Emma Carroll, who established an antiques and consignment business at Glencoe Gardens in Baltimore County and headed the Daughters of the American Revolution in Maryland, died of a stroke Jan. 1 at her Sparks home. She was 90.
Born Emma Mosner in Baltimore and raised on Walker Avenue, she was a 1936 Eastern High School graduate. She attended Towson University and was a Baltimore Business College graduate. She was office manager for the Prudential Insurance Co. many years ago.
After her marriage to landscaper and Towson Nurseries owner William C. Price, she developed an antiques and Christmas decorating business at Glencoe Gardens, an 1830s brick and stone barn that stands on the west side of York Road in Sparks.

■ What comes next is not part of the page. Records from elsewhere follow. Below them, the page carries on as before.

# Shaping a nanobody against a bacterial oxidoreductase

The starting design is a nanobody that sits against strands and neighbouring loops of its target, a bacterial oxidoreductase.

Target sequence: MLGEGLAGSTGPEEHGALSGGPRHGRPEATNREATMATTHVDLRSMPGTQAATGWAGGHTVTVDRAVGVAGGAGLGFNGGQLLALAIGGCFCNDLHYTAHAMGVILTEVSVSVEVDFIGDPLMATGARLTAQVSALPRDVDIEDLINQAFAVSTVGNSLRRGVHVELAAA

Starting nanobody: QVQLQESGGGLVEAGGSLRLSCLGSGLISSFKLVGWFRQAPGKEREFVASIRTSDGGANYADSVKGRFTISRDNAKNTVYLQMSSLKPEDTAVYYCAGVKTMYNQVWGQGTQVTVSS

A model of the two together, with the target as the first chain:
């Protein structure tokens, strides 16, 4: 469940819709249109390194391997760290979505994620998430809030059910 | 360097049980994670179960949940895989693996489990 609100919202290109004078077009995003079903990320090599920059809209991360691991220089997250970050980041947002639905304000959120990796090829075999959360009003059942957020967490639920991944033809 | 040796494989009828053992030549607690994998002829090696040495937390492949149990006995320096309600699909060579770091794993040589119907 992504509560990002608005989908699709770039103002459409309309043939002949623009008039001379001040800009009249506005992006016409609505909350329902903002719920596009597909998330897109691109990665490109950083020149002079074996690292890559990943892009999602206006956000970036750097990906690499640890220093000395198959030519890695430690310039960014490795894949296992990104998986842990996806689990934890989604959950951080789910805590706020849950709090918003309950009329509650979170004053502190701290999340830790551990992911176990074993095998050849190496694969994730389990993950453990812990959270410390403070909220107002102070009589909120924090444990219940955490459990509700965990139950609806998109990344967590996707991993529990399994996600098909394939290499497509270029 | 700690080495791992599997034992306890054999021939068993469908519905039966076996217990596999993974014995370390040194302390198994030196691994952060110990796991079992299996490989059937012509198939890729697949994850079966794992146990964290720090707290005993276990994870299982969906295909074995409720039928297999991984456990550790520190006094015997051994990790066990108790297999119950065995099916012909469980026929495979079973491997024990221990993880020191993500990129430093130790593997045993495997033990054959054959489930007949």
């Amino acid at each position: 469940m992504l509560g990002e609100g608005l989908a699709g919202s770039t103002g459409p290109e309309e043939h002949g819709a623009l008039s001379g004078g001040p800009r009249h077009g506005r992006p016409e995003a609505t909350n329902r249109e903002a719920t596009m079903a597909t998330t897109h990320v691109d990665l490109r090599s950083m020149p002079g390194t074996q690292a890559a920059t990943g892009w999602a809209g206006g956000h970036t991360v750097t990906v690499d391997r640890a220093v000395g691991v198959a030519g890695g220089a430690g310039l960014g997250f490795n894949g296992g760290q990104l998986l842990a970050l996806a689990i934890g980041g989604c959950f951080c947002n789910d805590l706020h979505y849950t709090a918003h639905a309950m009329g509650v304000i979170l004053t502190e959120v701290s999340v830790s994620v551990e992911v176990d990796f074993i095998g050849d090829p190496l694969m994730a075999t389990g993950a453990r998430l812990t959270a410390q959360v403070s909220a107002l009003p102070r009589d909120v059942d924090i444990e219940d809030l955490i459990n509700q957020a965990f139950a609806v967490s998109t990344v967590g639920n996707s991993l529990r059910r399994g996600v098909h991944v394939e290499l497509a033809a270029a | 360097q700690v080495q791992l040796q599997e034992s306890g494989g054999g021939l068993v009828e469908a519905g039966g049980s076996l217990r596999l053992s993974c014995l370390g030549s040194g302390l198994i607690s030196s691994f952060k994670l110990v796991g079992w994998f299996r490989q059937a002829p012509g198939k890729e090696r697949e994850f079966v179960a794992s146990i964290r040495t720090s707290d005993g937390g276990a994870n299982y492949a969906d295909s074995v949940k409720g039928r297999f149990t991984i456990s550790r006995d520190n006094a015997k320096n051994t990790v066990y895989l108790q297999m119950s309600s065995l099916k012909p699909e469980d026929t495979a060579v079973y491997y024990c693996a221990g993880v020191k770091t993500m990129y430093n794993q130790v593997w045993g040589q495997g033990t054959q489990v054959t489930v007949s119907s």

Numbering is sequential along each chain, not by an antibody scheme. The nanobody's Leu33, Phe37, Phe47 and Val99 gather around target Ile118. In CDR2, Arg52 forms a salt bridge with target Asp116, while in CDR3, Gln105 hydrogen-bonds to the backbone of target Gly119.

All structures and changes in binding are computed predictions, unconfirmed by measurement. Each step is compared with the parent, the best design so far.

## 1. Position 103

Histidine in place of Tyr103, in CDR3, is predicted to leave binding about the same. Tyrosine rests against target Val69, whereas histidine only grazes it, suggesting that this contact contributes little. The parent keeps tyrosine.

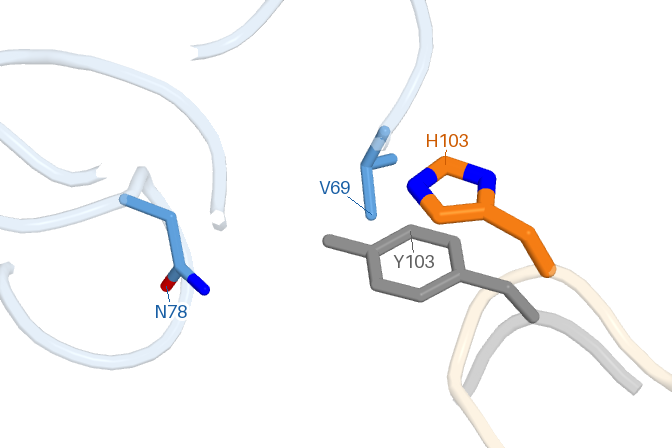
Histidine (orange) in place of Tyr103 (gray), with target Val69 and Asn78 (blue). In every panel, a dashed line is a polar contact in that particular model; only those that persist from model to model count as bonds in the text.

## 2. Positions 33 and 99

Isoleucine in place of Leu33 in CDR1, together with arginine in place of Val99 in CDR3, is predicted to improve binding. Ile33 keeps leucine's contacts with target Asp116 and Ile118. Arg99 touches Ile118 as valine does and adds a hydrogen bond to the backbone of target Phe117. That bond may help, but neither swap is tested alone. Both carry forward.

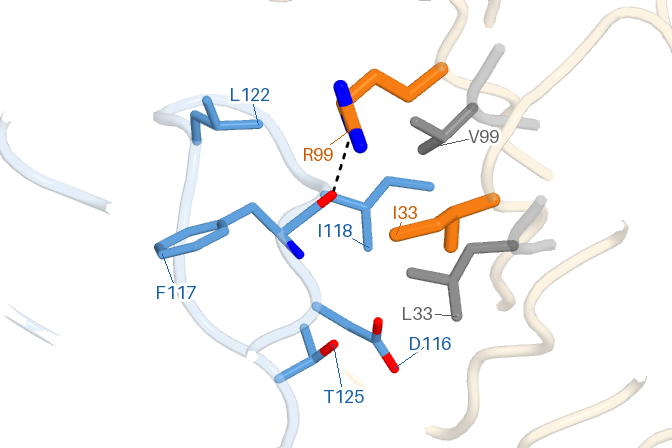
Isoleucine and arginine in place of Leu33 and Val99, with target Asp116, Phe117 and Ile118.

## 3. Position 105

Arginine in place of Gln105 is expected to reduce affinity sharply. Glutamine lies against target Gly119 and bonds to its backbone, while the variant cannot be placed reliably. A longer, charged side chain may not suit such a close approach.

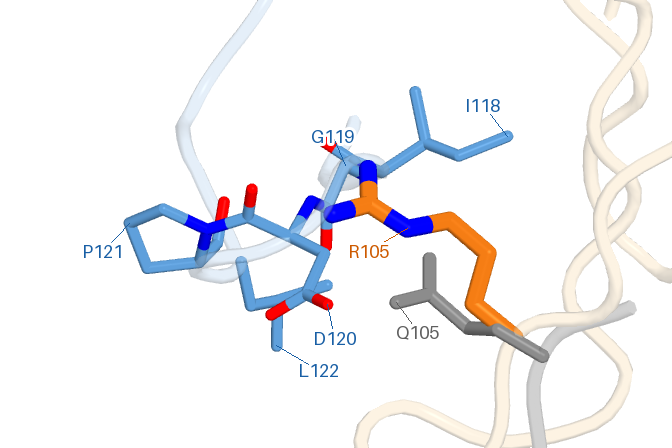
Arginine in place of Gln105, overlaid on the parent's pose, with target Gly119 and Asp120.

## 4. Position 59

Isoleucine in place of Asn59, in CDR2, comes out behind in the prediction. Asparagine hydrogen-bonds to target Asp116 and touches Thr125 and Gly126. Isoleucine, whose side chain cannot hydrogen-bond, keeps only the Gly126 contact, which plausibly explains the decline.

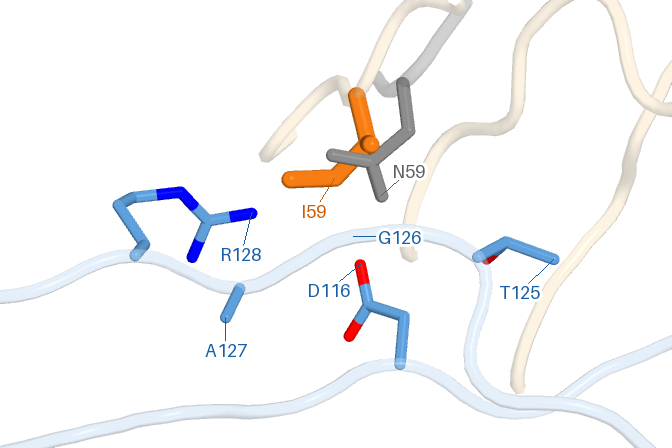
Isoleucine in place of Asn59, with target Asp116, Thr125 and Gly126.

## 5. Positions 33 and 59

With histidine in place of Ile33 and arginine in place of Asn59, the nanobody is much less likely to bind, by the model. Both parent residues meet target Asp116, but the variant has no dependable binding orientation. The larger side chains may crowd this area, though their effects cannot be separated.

"From the mid-1950s to the late 1980s, she was busy starting up and running an antiques and household furnishings consignment business in the rural, hilly property," said a 2006 Sun profile of her.
She said that customers driving along York Road were often attracted to what a 1955 Sun article described as "mellowed gray of the stone work enhanced by mosaic-like brick indentations" at the ends of the barn, which originally sat on a 500-acre tract. The couple initially grew landscaping materials used in the Towson Nurseries business at their Sparks property, originally the John M. Gorsuch family's Retreat Farm.
"No one ever had any doubt where you stood with Emma. She was a very frank woman," said M. Wiley Hawks, who now runs Glencoe Gardens. "As her tenant, I paid rent, but she ran me. She was always totally in charge. Nothing ever stopped her. And what she did, she did well."
She and her husband named their business Glencoe Gardens and spent two years renovating the barn as their residence and as a retail store.
In 1954, she conceived the idea of selling antiques and household items on consignment. She did her own accounting and promotion to let consignors know that they could sell items at her shop for a 25 percent fee.
"The important thing was that I was very careful: When something was sold, I paid the people promptly," she said. "And I felt that that was one thing that was instrumental in my becoming a success, because as soon as their things were sold, they were paid."
She said she found an audience in older women interested in antiques, and they were happy to find a place where they could put their things.